Material for this task ▸
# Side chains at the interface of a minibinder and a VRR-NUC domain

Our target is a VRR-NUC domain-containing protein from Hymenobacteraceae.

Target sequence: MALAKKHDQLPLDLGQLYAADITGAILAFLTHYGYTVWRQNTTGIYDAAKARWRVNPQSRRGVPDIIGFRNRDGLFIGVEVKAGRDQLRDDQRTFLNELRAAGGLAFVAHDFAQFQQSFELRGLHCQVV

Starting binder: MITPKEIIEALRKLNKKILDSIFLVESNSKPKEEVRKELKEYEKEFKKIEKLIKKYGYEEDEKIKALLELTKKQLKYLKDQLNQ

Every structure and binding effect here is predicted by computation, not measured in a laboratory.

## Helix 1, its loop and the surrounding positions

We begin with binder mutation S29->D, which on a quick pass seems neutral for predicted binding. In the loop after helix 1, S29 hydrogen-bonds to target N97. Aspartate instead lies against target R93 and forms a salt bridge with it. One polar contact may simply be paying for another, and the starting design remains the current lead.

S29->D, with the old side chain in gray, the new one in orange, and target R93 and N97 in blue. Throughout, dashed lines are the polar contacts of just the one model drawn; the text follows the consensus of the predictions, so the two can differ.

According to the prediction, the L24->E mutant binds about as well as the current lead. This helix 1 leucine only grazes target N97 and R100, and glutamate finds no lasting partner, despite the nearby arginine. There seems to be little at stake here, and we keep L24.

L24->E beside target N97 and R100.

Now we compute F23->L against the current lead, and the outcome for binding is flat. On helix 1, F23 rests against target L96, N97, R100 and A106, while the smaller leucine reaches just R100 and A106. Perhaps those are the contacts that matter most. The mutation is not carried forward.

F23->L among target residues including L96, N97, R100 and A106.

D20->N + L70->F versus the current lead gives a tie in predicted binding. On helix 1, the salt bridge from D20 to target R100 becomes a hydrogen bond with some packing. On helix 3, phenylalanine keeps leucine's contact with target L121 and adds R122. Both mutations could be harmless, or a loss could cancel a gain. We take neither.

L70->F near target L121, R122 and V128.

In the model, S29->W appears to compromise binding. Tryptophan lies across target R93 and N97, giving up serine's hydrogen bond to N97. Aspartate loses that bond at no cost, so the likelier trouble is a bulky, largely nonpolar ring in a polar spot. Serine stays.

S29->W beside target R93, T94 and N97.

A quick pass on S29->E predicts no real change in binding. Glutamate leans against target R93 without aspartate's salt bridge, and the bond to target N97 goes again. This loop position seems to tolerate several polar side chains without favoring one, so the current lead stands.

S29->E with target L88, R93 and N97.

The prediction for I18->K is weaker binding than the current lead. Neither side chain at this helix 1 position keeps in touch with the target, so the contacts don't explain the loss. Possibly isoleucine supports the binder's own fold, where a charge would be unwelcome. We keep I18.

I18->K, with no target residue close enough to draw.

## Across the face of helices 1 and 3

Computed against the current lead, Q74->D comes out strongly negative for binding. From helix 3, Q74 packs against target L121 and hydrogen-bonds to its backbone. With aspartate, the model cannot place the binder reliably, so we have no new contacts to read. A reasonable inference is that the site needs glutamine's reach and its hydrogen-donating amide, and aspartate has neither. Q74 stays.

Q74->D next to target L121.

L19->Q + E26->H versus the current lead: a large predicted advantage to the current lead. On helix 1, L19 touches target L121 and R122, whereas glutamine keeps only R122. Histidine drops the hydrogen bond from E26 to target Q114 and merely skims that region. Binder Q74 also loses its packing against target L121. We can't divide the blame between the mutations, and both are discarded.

Exercise instructions ▸
Read through the entries, then copy every line where the string "beside" is found.

Solution to the problem ▸
L24->E beside target N97 and R100.
S29->W beside target R93, T94 and N97.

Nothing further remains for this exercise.